Large language models (LLMs) like GPT-3 have shown impressive capabilities when prompted with instructions or given a few examples to learn from (known as in-context learning). However, recent research has revealed that LLMs’ predictions can be sensitive or biased based on small details in how the prompting or examples are structured.
To address this “prompt brittleness”, researchers from Google and University of Cambridge proposed a new calibration technique called Batch Calibration (BC) in a paper published recently. BC aims to remove biases that come from the prompt/example context itself.
The key idea is to estimate the contextual bias for each class by averaging the LLM’s predictions over all samples in a batch.
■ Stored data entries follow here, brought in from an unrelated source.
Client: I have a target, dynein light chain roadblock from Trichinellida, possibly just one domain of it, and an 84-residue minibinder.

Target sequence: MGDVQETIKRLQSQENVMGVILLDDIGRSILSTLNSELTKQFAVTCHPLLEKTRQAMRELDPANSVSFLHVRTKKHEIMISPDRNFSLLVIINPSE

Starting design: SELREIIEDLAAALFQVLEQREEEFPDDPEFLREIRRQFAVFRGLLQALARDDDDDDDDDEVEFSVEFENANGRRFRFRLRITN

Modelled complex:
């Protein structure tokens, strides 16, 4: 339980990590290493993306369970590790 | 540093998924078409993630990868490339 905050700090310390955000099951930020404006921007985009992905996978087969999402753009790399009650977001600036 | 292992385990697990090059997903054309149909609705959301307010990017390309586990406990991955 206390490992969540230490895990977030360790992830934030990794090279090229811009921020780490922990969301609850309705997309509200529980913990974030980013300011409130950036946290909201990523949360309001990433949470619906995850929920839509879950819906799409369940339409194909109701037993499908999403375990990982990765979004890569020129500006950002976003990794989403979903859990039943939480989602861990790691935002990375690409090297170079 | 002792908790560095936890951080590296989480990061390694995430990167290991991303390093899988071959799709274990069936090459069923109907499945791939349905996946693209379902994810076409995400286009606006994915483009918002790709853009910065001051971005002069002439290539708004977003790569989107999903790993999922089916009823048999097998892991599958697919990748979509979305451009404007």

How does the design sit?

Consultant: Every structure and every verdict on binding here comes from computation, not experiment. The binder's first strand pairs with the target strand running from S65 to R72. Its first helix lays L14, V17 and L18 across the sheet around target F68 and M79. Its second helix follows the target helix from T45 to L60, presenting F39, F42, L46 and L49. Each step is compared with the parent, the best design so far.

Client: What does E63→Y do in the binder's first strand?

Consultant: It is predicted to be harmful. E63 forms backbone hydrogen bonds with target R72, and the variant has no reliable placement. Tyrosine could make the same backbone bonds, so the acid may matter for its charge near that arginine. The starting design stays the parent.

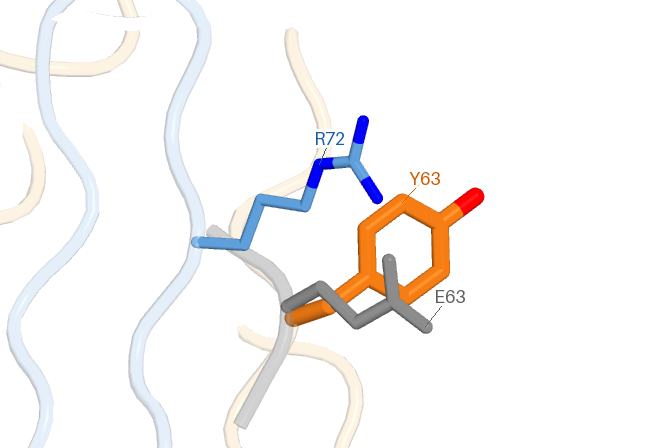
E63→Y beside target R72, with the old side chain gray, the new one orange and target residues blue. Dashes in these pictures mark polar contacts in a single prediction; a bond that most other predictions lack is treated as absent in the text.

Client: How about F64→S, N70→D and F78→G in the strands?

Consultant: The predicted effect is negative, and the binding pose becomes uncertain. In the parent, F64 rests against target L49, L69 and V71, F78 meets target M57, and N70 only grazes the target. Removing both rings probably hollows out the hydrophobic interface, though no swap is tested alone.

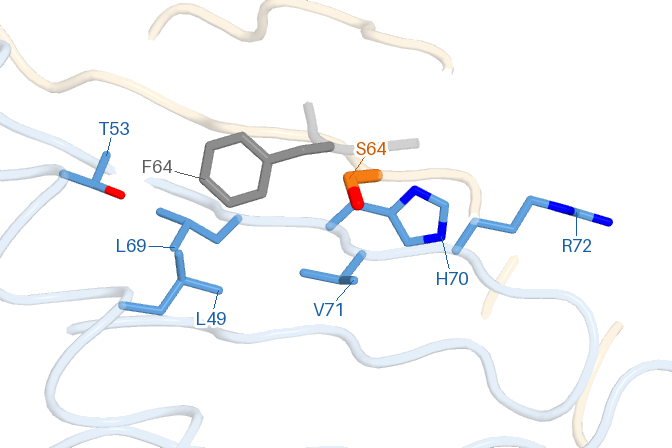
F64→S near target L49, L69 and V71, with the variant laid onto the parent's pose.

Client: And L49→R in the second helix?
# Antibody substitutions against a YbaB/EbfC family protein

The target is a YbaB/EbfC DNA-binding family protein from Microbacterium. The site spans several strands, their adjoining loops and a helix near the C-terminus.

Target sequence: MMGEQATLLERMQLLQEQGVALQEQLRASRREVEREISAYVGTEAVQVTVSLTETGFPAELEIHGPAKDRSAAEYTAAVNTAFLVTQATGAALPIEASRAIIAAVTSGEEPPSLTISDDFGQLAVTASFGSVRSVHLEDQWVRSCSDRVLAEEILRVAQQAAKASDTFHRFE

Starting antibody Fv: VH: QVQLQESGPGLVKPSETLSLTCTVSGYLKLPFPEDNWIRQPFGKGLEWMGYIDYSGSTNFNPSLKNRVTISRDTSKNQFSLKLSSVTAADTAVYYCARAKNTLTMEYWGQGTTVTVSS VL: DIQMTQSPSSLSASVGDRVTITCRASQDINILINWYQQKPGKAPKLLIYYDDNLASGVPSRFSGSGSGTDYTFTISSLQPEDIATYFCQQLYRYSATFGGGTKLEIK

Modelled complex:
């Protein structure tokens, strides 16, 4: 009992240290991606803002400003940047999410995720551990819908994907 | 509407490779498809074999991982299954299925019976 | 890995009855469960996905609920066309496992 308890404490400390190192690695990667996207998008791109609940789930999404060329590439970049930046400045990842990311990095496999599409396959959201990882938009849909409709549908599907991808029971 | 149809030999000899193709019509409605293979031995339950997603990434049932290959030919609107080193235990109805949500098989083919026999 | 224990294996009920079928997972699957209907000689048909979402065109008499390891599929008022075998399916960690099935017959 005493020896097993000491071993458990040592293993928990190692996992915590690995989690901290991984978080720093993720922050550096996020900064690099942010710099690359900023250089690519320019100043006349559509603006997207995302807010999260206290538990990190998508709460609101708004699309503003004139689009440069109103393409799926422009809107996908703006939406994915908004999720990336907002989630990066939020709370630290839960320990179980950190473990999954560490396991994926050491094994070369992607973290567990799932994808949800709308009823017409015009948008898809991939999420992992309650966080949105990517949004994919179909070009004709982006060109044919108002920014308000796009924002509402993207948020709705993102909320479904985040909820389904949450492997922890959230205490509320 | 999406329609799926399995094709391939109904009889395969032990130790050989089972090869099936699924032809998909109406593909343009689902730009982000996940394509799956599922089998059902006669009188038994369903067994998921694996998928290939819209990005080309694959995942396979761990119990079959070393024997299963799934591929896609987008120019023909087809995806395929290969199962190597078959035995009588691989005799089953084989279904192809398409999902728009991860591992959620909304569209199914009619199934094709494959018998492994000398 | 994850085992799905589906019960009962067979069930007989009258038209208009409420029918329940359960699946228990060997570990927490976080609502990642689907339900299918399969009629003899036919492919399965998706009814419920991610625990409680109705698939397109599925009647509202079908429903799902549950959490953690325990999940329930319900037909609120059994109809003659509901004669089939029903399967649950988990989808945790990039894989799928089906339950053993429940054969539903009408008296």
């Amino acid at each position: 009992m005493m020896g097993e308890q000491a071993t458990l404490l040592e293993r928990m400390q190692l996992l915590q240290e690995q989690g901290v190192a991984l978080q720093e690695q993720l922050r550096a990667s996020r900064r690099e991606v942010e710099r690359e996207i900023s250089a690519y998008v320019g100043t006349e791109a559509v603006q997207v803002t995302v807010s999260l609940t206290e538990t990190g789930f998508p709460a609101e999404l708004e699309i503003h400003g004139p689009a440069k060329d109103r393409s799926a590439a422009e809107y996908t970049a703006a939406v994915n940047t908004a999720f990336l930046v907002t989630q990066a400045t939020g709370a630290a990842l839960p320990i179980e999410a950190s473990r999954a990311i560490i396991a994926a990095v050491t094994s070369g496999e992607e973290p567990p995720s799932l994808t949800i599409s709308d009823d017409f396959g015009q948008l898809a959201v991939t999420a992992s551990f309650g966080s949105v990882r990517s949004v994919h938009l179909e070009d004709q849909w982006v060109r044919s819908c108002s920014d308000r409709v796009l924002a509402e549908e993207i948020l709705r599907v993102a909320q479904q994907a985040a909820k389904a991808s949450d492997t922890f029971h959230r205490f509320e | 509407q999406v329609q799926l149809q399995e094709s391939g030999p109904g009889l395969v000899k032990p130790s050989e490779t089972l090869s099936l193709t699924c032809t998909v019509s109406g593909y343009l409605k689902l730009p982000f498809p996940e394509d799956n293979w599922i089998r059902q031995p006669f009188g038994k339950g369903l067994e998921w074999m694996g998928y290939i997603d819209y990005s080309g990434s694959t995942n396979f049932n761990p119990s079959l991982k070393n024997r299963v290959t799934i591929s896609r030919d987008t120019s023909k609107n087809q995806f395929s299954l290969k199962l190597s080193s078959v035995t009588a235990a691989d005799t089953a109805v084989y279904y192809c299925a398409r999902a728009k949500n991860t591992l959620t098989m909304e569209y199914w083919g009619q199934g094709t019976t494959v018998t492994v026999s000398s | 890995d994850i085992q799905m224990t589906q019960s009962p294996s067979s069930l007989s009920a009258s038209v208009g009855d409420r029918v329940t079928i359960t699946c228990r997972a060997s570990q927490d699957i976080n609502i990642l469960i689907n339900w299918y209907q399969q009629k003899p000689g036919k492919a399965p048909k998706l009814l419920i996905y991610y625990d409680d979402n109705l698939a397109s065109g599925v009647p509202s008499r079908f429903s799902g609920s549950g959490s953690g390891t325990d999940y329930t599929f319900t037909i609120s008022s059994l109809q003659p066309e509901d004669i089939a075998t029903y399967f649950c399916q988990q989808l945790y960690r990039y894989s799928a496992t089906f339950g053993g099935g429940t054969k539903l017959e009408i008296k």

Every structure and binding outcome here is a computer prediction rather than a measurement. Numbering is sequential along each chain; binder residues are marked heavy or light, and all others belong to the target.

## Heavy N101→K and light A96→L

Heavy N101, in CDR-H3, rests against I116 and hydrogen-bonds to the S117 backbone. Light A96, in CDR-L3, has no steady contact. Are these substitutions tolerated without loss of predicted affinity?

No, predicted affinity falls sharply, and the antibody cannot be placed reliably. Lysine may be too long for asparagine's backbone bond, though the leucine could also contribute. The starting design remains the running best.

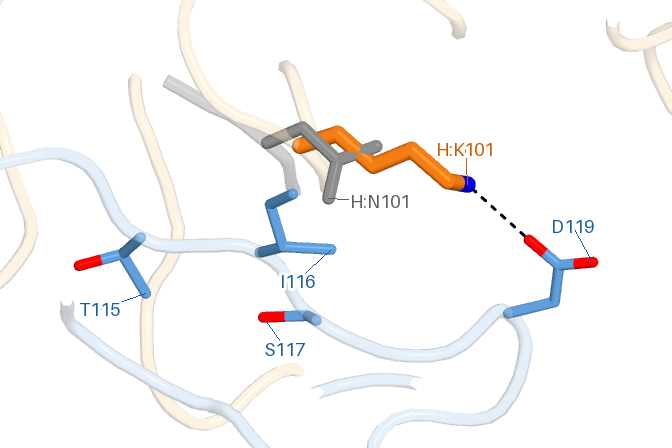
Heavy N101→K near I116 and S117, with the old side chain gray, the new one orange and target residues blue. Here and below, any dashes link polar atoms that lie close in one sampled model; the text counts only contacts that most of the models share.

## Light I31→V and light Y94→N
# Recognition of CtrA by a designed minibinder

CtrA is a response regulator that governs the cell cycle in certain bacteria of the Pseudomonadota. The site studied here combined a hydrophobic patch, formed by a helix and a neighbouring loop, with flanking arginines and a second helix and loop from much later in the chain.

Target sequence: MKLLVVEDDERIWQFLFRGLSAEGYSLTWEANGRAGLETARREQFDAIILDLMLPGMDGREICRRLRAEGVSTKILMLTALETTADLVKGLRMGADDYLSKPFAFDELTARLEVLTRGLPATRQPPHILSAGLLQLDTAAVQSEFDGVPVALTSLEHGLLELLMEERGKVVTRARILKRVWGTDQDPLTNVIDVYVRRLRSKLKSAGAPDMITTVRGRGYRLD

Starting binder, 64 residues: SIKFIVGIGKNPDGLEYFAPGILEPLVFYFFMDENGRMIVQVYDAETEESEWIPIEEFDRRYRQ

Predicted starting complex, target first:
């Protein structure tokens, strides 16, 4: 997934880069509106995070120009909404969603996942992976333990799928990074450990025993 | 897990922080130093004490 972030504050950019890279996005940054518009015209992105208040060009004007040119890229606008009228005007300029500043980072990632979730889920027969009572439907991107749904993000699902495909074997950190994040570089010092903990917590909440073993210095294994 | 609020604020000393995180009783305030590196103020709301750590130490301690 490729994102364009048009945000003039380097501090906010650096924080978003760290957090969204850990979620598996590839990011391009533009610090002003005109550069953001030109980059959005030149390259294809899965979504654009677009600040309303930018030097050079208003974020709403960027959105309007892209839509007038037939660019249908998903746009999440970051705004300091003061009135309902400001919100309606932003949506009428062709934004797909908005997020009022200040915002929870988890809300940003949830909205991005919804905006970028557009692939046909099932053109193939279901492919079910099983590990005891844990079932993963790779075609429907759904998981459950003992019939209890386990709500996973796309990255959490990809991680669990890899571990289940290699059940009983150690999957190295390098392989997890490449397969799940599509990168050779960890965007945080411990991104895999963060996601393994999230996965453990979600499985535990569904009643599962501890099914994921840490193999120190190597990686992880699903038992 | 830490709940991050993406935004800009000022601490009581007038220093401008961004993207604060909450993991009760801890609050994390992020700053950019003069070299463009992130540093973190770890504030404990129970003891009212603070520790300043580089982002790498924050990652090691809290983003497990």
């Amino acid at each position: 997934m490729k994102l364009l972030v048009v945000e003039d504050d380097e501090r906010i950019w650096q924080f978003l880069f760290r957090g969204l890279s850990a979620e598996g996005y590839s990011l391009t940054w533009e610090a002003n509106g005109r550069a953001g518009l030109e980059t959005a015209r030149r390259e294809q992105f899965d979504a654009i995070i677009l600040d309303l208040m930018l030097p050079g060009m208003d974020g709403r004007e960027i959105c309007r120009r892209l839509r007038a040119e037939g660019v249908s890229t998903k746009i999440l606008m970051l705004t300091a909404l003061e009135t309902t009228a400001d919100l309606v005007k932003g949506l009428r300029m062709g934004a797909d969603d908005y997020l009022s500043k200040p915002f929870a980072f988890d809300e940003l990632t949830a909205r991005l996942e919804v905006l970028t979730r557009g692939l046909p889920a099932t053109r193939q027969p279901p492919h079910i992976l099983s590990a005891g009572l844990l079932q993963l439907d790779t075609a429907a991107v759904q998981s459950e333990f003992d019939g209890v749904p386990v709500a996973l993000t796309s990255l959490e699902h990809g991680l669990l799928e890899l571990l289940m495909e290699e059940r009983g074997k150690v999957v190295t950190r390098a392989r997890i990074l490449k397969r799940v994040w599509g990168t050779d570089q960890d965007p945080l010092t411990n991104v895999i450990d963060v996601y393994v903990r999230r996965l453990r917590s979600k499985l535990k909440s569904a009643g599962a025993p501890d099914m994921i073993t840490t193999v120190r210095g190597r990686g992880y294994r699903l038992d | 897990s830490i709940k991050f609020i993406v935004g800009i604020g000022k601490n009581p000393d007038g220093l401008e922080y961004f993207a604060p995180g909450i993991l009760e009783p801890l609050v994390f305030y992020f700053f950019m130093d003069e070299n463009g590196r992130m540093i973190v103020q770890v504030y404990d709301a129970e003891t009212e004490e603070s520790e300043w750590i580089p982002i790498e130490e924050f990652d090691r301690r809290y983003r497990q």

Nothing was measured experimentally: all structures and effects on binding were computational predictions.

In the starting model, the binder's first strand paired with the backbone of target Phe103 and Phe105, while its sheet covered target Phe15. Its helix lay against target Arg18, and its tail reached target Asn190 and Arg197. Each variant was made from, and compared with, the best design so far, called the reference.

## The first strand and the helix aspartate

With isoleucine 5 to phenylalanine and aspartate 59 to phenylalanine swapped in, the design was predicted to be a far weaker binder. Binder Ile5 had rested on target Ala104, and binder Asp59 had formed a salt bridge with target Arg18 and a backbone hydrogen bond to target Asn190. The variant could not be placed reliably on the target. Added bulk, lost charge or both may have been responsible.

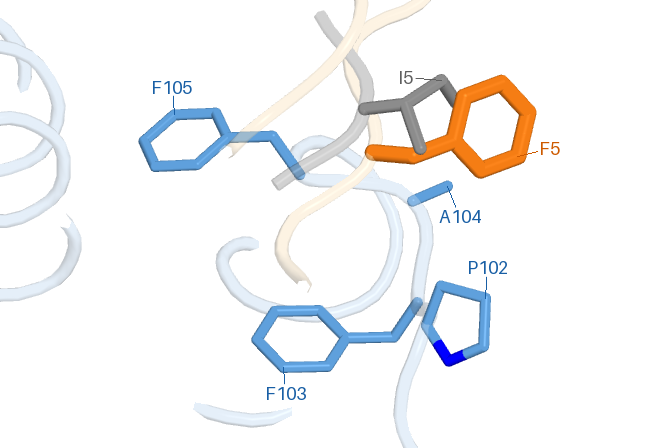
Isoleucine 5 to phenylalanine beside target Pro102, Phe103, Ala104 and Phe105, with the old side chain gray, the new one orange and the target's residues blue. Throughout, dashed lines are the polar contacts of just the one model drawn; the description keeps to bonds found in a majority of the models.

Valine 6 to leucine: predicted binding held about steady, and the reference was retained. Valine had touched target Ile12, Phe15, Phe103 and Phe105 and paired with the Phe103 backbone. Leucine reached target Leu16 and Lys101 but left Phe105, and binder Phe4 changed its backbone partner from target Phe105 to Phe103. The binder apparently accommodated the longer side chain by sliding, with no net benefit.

This estimated bias is then subtracted to get calibrated predictions. BC is computationally lightweight, requiring just one additional forward pass per batch.
Experiments across 13 text classification tasks showed BC consistently improves on prior calibration methods, including Contextual Calibration and Prototypical Calibration. On average, BC boosted the performance of GPT-3 style models PaLM 2-S and PaLM 2-L by 6-8% in the challenging 1-shot learning setup.
The researchers demonstrated BC is effective even when the examples or prompt templates are varied, making it more robust. This is a very desirable property for real world deployment of LLMs where prompt engineering can be difficult and error-prone.
BC was also extended to calibrate vision-language models like CLIP in zero-shot image classification. Again substantial gains were achieved, showing the broad applicability of the method.
Overall, BC represents an important step towards more stable and reliably performing LLMs. By removing unwanted biases in the input context itself, models can focus learning on the actual examples provided.
The simple and generalizable nature of BC makes it a promising calibration technique. In the future, exploring extensions to conditional text generation and integrating BC into optimization-based prompt search methods could further unlock the power of large language models.